The false dawn of Nick Clegg

I've just finished watching the various post debate TV shows and I have to agree with the headline consensus - Nick Clegg put on a good performance.

He was able to play his clearly planned attempts to make the audience his friend trick, and of course variations on the plague on both your houses traditional Lib Dem ploy.

Nick Clegg is clearly more of the used car salesman than either of the other two party leaders, and its clear he won the battle of style.

However, as always with the Lib Dems, the Achilles heal is substance.

Nick Clegg deployed the Lib Dems plans to sacrifice defence of the UK and its independent status by surrendering a capable nuclear deterrent. ( Though the adding St Petersberg to Moscow on the British Nuclear doctrine is a nice tough, but a clearly pre-scripted one that all Lib Dem spokespeople have been using for a few days. ) Lib Dems not - having nuclear weapons and a sufficient deterent aren't the same thing.

Lib Dems will moan that they aren't unilateralists - but I have yet to hear an alternative that meets the requirements of Trident which are to ensure your enemies of their inevitable nuclear destruction if they attack the UK with nuclear weapons. ( You can stop banging on about Astute class submarines with cruise missiles Lib Dems because by the time you create the necessary capability it will cost more not less. )

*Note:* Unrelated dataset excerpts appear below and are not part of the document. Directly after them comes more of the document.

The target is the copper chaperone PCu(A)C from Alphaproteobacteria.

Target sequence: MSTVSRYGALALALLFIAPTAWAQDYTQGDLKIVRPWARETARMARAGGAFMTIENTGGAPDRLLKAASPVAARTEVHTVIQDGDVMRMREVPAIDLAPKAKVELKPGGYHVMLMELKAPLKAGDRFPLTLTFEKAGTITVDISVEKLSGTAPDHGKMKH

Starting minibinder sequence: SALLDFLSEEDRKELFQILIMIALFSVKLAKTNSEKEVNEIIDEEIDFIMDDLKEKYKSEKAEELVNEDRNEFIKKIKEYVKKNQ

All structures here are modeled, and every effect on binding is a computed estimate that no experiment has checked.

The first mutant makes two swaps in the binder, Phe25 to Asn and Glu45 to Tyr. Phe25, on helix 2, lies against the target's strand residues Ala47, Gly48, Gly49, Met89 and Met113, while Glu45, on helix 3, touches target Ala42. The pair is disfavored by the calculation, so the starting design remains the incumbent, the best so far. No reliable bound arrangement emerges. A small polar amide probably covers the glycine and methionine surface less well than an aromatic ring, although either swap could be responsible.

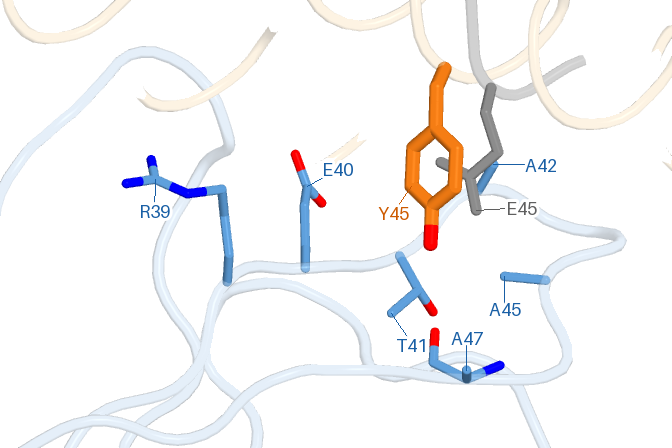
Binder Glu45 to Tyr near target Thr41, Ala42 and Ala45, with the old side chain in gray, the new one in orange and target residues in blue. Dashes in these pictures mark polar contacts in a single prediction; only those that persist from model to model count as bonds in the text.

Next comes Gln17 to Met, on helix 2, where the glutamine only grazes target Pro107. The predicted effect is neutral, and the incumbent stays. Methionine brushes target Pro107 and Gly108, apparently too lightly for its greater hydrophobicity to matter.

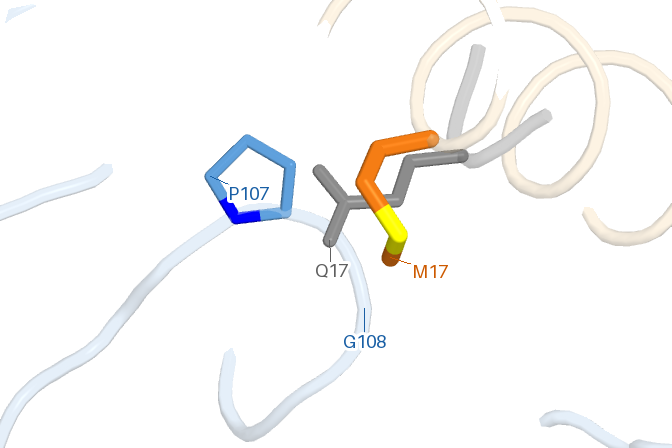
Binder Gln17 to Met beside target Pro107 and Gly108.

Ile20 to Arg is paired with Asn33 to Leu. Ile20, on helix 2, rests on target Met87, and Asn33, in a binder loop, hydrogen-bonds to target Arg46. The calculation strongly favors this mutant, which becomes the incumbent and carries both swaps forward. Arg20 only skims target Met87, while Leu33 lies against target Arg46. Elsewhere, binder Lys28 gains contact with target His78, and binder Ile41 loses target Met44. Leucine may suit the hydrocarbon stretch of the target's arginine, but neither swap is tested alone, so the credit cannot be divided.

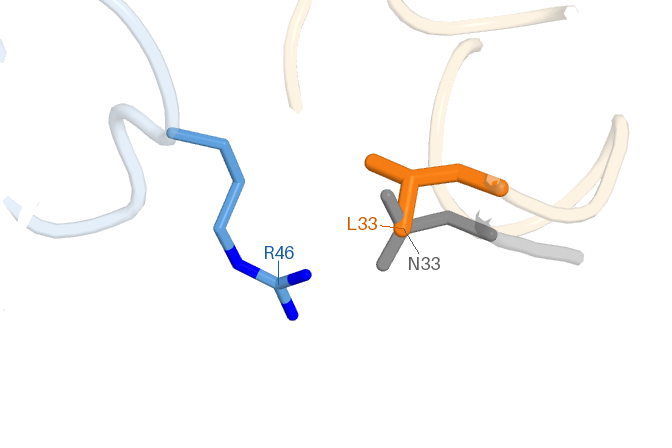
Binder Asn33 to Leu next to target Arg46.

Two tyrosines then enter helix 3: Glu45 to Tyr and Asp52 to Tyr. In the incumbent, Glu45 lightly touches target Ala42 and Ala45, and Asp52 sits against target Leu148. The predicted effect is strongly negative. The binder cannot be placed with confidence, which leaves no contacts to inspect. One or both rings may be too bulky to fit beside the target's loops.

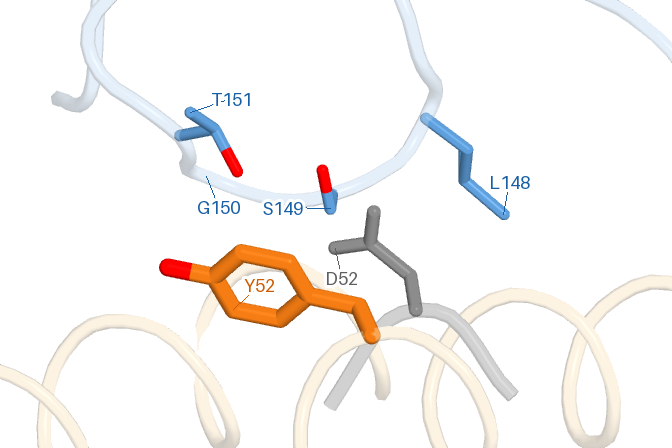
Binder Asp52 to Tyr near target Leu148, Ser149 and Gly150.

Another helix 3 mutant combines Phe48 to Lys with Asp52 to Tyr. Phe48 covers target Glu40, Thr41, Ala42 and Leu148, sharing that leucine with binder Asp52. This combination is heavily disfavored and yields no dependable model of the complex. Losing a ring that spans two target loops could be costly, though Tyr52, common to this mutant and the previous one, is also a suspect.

The Lib Dems are also very dishonest about the profile of the costs for a Trident replacement - which will be a small part of the defence budget over many years. - citing the overall cost as they do is very misleading (and you have to assume that they are trying to pull the wool over the public's eyes on this as its so blatant). If you think we need to cut back on defence then the obvious candidates are the RAF and the new carriers, but none come without consequence.

Lib Dems should remember that nuclear capable supersonic bombers come to the edge of UK airspace on a regular basis even now.

And then there's the deficit. Nick Clegg made some welcome noises about the full impact of Labour's financial road crash and debt disaster not being recognised by this campaign. However they then went on to shower spending pledges and give tax bribes without focus ( unlike the Conservatives NI ideas which are very focuses on jobs and growing the economy ).

The hope for the Lib Dems is that they won't get much scrutiny on their polices or the fact that in much of the country they try to run as a proxy Labour party. Here in Woking the Lib Dems are the ones who campaign for more spending all the time - though being the Lib Dems it doesn't stop them trying to claim they would tax less.

The question is will there be time and sufficient attention to get to the bottom of these issues, or will the superficial Lib Dem positions survive through lack of scrutiny ?

This should prove to be a false dawn for Nick Clegg, caused by his luck on being able to deploy short sound-bites without consequence. However it will make it harder for the Lib Dems to replace him after the general election, and that may be the lasting legacy.

1 comment:

Welshcakes Limoncello said...

Well, I haven't seen the debate over here but I think we should indulge Nick and let him have his moment of glory. He's not likely to get another, after all, and it must be horrid when the Commons empties every time you get up to speak!